Cointelegraph ha già segnalato la crescente probabilità di un evento di liquidazione delle posizioni lunghe sul Bitcoin mentre si avvicina a un'area di liquidità intorno ai $61.000, in un contesto di crescente open interest (OI) nei mercati dei derivati. Le liquidazioni avvengono quando gli exchange chiudono forzatamente posizioni con leva che non soddisfano più i requisiti di margine, e le liquidazioni delle posizioni lunghe in particolare possono amplificare i movimenti ribassisti immettendo vendita forzata in un mercato in calo; l'open interest — il valore totale dei contratti futures in essere — è un indicatore standard di quanta leva si è accumulata.

«I trader hanno assunto un rischio sostanziale, in gran parte in posizione lunga, in un mercato che non mostra una domanda corrispondente», ha sintetizzato la piattaforma di analisi onchain Glassnode nell'ultima edizione della sua newsletter periodica, The Week Onchain.
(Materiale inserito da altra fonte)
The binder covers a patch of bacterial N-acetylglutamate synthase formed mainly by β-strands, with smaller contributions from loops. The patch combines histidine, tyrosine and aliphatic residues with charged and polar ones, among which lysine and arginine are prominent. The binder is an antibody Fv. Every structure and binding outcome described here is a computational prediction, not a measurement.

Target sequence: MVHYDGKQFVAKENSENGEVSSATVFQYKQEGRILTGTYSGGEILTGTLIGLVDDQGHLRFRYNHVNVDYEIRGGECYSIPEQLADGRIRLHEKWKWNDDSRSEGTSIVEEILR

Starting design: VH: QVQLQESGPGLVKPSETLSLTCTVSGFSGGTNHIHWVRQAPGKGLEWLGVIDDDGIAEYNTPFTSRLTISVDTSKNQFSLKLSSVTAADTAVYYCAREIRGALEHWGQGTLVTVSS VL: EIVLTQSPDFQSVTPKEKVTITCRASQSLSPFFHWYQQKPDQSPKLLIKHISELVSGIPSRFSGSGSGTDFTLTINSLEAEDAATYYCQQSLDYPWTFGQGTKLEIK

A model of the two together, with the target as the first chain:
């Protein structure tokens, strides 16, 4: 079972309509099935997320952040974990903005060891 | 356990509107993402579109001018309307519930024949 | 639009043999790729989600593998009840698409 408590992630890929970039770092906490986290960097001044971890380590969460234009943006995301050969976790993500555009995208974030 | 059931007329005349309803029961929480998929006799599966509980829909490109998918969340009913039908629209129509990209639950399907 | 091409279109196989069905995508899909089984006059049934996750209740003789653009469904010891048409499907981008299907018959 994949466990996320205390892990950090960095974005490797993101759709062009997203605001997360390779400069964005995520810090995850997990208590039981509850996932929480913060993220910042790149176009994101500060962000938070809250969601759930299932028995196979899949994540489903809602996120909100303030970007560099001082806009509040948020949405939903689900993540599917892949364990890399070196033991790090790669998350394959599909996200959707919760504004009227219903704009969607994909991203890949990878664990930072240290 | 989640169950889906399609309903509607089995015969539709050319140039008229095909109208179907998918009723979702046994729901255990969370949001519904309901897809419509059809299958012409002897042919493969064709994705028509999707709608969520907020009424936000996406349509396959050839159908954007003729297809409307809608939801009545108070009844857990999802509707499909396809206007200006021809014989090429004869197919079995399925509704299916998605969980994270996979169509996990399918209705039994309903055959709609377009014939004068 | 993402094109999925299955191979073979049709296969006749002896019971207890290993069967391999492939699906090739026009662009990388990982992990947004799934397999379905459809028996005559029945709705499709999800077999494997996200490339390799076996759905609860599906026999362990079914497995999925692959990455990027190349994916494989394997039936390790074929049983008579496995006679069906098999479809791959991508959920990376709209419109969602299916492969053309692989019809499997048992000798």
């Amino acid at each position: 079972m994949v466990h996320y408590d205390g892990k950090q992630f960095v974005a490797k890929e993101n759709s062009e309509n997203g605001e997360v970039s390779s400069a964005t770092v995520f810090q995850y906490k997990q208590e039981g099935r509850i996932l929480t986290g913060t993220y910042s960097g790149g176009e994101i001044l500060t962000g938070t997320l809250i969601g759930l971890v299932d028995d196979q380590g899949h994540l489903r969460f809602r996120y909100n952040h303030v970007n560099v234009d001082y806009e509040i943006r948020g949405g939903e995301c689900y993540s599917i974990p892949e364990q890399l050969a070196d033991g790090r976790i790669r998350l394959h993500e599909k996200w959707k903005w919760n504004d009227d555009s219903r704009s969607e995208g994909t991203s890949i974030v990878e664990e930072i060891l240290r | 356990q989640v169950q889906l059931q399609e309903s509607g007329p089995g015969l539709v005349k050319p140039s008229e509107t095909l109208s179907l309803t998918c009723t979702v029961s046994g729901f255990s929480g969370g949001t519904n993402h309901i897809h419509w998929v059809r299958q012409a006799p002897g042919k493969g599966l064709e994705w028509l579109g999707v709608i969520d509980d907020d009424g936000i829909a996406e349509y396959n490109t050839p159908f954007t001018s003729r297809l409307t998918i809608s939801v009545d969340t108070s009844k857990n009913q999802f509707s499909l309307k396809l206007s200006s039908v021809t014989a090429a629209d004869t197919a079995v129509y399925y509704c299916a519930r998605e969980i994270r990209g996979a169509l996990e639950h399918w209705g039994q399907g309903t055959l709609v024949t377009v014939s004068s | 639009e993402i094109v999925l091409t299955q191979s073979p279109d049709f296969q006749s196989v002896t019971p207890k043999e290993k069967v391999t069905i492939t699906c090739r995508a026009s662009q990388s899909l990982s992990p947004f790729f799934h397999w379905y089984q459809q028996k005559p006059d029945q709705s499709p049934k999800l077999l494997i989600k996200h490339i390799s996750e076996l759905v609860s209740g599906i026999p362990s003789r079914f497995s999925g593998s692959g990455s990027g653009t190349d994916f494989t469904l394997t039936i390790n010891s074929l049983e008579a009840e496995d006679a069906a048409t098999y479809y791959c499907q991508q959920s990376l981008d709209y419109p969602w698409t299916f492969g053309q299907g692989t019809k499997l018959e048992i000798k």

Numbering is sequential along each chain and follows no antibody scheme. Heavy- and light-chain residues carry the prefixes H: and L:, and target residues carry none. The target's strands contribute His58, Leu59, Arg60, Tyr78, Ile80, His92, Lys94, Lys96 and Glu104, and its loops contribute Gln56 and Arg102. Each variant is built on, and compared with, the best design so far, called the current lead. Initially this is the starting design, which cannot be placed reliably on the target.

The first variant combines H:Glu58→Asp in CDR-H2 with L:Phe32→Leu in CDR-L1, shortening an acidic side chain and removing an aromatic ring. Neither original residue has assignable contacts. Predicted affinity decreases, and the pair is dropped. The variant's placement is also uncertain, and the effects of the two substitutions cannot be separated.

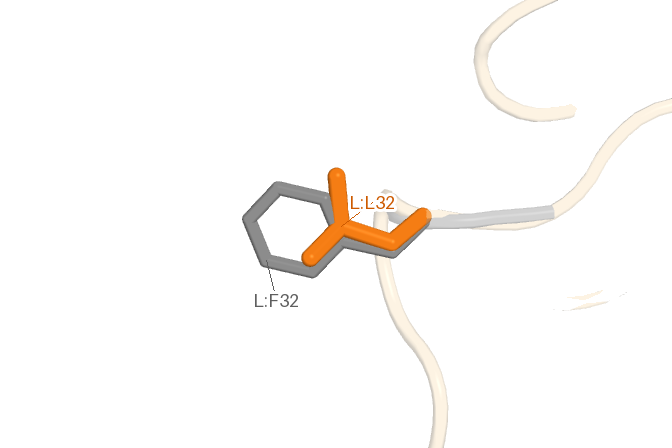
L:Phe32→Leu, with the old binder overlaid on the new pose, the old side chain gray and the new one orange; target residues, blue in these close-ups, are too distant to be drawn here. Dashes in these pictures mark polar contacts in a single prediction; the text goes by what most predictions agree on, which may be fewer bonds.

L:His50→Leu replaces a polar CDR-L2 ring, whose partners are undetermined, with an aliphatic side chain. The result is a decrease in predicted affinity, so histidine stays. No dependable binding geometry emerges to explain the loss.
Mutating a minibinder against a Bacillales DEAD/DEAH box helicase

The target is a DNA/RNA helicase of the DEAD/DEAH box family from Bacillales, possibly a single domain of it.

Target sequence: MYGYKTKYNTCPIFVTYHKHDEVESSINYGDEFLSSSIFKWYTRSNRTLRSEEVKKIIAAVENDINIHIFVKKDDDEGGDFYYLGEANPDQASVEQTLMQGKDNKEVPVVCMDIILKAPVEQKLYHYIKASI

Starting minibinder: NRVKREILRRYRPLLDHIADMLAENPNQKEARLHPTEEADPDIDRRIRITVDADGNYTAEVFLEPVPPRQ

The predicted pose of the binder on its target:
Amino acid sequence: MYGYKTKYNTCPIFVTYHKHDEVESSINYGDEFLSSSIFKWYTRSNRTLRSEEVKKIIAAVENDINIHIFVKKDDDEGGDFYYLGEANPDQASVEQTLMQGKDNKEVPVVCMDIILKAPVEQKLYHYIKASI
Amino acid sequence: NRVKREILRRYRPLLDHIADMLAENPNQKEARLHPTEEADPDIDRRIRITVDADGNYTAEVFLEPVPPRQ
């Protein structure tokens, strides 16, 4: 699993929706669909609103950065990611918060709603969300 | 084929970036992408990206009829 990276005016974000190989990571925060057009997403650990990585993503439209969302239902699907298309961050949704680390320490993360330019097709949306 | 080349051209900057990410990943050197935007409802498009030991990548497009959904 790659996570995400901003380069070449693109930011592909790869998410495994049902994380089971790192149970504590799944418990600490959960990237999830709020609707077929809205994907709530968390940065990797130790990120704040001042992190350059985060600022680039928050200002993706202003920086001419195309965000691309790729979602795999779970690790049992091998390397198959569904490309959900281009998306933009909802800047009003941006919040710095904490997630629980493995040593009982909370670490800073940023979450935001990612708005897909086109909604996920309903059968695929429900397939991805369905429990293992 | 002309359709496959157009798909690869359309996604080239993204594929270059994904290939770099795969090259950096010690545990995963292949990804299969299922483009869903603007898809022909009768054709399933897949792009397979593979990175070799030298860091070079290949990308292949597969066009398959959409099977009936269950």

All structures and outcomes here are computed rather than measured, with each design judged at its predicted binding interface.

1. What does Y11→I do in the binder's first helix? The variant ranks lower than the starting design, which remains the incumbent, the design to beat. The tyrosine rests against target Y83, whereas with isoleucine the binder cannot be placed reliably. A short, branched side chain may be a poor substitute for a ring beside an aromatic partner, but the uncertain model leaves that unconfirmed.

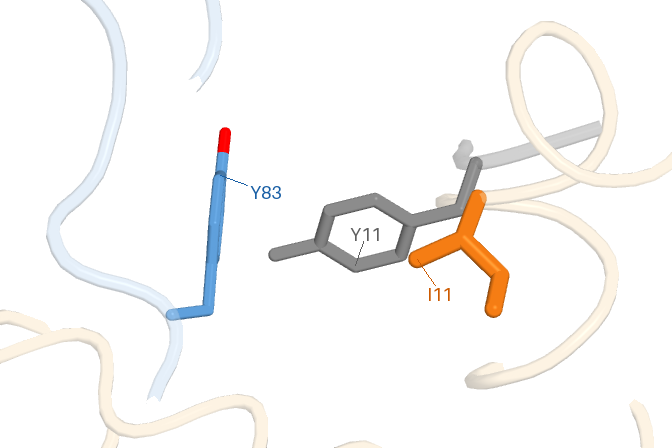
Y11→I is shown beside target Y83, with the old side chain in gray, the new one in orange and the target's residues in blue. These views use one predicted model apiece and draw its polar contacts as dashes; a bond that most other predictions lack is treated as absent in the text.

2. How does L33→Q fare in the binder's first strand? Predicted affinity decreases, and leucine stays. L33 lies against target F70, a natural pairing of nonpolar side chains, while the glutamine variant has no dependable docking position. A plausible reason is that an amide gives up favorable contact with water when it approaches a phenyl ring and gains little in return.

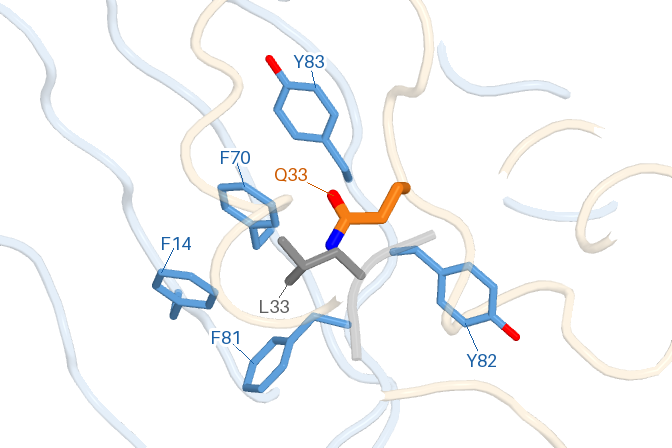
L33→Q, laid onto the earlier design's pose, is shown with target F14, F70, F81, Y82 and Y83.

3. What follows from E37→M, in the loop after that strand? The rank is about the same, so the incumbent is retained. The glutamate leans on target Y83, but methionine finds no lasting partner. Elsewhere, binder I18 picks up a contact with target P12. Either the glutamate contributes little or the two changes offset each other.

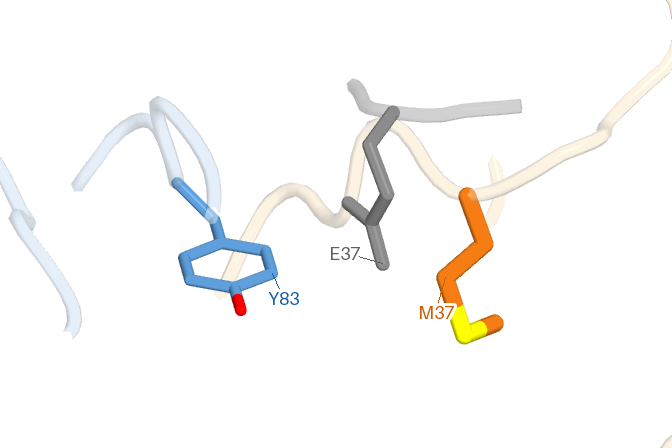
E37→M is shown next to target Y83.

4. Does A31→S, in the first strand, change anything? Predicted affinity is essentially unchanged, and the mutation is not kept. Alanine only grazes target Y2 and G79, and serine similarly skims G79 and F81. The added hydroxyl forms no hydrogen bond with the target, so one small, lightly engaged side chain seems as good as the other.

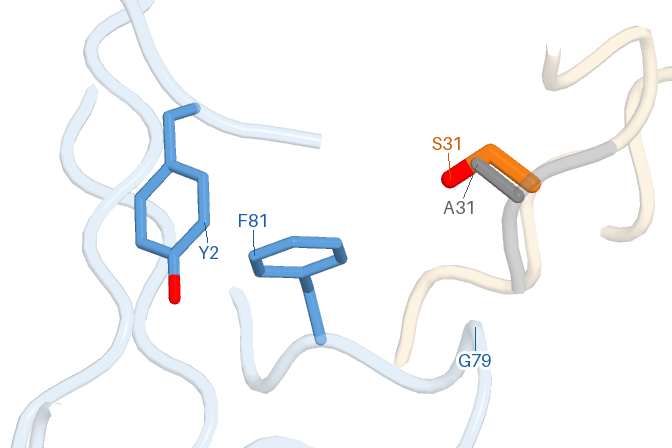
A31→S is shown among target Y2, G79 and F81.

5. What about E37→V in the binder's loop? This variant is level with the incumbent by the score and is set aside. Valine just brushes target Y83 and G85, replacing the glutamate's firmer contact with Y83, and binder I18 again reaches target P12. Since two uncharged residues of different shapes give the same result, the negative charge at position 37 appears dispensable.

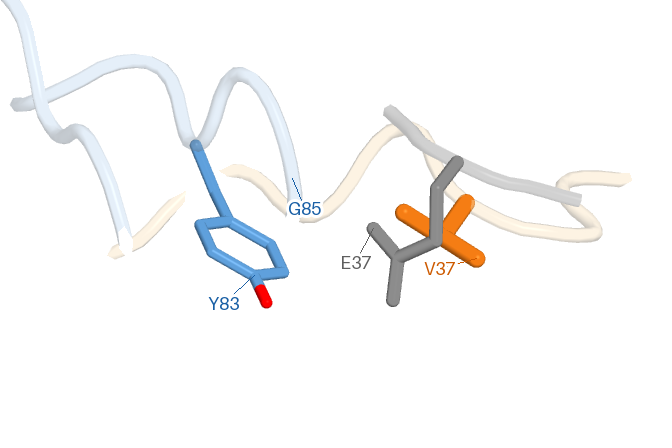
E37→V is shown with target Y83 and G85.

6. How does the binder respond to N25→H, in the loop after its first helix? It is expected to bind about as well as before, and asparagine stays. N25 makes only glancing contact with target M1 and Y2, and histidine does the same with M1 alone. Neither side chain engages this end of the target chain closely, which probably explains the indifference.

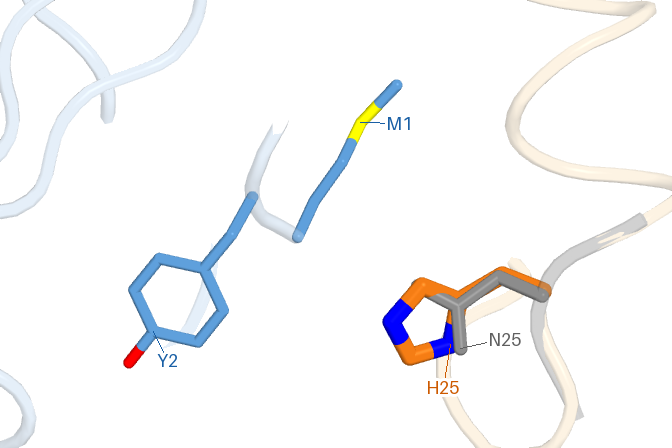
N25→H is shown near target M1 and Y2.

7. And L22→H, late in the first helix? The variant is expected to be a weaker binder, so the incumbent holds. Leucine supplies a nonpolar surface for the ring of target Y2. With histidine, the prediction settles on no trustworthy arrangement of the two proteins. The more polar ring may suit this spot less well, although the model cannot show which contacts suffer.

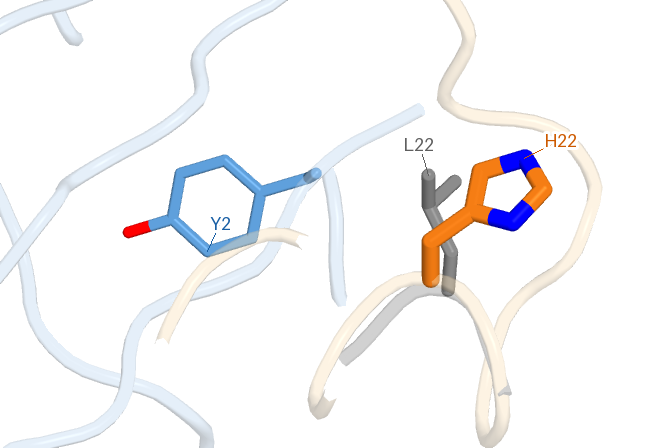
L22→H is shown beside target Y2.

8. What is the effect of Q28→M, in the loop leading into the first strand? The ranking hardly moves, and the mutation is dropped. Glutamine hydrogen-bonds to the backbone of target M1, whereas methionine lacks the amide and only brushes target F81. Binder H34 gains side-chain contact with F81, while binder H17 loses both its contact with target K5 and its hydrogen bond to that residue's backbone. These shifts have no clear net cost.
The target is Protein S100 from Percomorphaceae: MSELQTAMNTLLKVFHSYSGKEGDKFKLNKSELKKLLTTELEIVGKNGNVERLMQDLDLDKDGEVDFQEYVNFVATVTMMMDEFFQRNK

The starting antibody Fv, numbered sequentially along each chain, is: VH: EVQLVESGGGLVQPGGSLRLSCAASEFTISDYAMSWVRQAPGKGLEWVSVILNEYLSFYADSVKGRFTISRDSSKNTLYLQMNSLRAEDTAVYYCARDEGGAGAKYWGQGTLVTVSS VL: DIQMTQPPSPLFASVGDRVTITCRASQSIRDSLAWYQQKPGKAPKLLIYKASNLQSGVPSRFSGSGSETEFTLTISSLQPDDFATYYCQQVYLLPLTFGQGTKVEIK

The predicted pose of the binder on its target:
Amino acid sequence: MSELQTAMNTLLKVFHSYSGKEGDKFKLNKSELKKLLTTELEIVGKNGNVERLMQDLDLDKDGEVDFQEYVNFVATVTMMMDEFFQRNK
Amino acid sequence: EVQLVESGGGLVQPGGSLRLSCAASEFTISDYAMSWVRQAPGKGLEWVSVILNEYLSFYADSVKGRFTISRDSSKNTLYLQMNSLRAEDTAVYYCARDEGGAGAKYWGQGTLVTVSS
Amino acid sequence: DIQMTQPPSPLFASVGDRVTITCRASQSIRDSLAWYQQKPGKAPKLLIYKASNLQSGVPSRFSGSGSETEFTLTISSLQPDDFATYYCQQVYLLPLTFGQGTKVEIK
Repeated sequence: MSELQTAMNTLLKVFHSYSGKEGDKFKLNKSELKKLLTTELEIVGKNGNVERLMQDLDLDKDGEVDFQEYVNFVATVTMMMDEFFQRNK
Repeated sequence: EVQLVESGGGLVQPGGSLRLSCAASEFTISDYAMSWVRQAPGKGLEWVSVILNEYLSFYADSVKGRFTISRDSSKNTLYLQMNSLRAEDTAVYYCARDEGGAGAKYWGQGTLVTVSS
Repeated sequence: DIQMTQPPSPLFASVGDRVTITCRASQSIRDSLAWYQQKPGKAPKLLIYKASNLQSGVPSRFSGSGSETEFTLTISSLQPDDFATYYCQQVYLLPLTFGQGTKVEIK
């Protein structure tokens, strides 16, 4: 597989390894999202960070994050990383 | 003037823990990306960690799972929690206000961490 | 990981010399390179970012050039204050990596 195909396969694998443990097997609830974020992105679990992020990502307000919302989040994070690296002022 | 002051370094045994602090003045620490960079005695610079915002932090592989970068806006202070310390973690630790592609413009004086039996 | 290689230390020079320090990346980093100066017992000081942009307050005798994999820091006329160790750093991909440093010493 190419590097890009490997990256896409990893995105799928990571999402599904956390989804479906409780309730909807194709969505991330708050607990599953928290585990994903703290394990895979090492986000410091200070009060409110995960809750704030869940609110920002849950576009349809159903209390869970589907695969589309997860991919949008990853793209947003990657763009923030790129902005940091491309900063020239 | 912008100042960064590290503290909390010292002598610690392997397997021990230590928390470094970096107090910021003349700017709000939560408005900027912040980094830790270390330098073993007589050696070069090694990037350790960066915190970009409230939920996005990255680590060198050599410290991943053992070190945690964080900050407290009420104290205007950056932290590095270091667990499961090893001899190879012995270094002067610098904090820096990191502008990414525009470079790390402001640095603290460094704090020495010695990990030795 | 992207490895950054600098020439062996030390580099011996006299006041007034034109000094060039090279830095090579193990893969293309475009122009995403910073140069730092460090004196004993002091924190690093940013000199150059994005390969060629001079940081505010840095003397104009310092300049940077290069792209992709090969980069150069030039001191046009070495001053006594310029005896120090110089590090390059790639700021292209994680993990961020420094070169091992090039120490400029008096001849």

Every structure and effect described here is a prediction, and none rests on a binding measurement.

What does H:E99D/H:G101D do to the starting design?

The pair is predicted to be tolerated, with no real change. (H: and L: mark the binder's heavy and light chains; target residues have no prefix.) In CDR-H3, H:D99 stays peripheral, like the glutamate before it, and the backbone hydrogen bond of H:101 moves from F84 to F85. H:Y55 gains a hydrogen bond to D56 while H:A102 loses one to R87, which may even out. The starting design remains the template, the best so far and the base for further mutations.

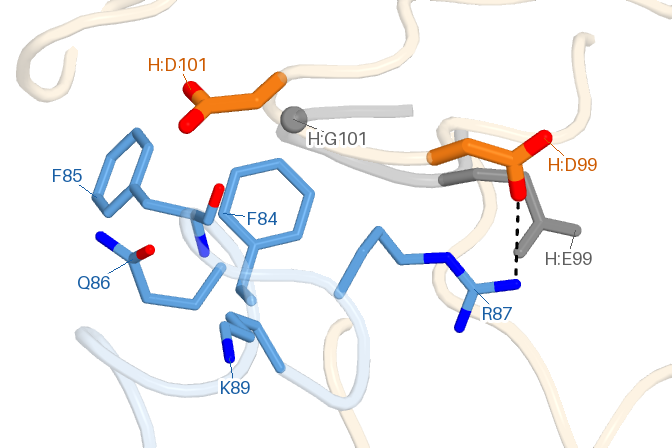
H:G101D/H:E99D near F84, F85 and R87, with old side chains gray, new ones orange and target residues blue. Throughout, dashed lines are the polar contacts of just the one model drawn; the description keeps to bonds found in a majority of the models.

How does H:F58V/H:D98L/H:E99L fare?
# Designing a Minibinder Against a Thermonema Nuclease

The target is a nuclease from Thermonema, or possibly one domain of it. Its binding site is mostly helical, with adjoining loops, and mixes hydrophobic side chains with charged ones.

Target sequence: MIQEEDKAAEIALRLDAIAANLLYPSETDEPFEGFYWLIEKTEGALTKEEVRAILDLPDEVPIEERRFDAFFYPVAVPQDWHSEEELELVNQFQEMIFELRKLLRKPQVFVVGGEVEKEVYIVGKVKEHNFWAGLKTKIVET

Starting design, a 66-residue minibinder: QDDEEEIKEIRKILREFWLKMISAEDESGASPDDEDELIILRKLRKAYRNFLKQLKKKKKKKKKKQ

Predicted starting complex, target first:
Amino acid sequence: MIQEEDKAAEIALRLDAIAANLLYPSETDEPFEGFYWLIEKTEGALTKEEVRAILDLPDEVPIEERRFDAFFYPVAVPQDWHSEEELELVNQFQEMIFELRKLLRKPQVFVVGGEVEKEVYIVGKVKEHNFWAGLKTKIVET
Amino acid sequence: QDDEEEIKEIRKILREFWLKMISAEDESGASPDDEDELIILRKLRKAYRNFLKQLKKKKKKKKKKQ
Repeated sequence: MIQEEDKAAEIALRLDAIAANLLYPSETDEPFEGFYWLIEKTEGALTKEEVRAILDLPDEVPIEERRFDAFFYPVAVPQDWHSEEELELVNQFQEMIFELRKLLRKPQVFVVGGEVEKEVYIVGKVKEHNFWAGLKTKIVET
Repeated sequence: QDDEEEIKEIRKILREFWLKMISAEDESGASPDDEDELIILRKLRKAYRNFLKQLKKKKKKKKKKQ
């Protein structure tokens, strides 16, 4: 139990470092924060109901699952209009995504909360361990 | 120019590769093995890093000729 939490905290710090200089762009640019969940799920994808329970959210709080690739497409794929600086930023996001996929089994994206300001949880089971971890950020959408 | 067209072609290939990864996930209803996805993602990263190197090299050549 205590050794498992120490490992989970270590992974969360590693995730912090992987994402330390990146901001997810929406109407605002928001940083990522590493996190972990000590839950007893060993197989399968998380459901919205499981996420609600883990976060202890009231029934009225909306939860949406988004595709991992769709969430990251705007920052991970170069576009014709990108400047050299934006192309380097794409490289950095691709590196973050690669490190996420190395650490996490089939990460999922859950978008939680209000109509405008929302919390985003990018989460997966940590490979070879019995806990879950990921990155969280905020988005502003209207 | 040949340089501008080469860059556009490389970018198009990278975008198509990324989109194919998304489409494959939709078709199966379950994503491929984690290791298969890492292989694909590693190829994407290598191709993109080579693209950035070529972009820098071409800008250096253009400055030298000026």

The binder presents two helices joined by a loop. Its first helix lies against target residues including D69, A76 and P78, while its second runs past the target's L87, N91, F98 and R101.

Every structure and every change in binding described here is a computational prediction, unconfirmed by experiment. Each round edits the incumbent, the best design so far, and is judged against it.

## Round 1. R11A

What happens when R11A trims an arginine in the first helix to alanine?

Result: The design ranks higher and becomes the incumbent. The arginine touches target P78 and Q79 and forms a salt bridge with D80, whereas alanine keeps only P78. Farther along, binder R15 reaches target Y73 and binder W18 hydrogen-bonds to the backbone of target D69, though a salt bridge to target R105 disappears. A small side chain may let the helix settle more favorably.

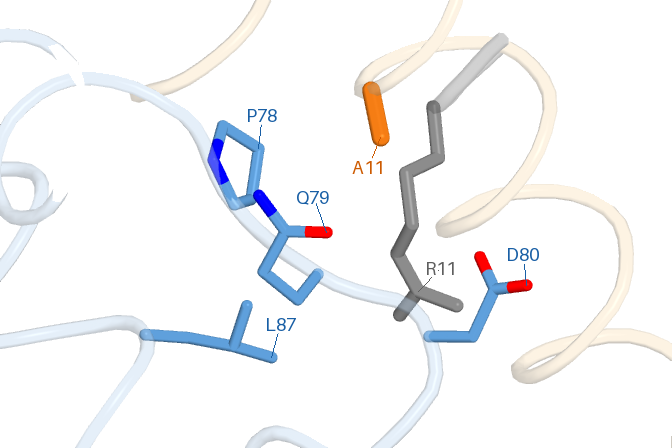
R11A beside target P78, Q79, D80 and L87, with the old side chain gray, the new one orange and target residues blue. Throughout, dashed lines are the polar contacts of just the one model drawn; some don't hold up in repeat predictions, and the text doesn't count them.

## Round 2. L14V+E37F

PCE al centro mentre il Bitcoin ignora il sollievo sull'inflazione

Nella sua ultima analisi, la società di trading e investimento QCP Capital ha richiamato l'attenzione sul rifiuto dei mercati crypto di fare rally su condizioni inflazionistiche USA in miglioramento — un fenomeno che ha definito «sempre più importante».

«La settimana scorsa, BTC ha dimostrato resilienza nell'assorbire diverse notizie negative senza una rottura sostenuta», ha scritto QCP, aggiungendo:

«Questa settimana ha rafforzato la distinzione tra resilienza e momentum: il range rimane intatto, ma i dati sull'inflazione più moderati hanno finora generato solo una risposta contenuta da parte del mercato crypto.»

L'azienda ha aggiunto che i trader macro sono ora concentrati sulla pubblicazione del 26 agosto dell'indice delle spese per i consumi personali (PCE), noto come indicatore preferito dalla Federal Reserve per misurare l'inflazione. L'ultima lettura dell'indice, a luglio, ha segnato il primo calo mensile dal 2020, secondo i dati del Bureau of Economic Analysis. Essendo un mercato che opera 24 ore su 24, i prezzi delle criptovalute si adeguano ai dati USA al di fuori dei consueti orari azionari, il che rende la lettura del PCE, insieme alla chiusura settimanale di domenica, uno dei prossimi appuntamenti previsti sul calendario dei trader.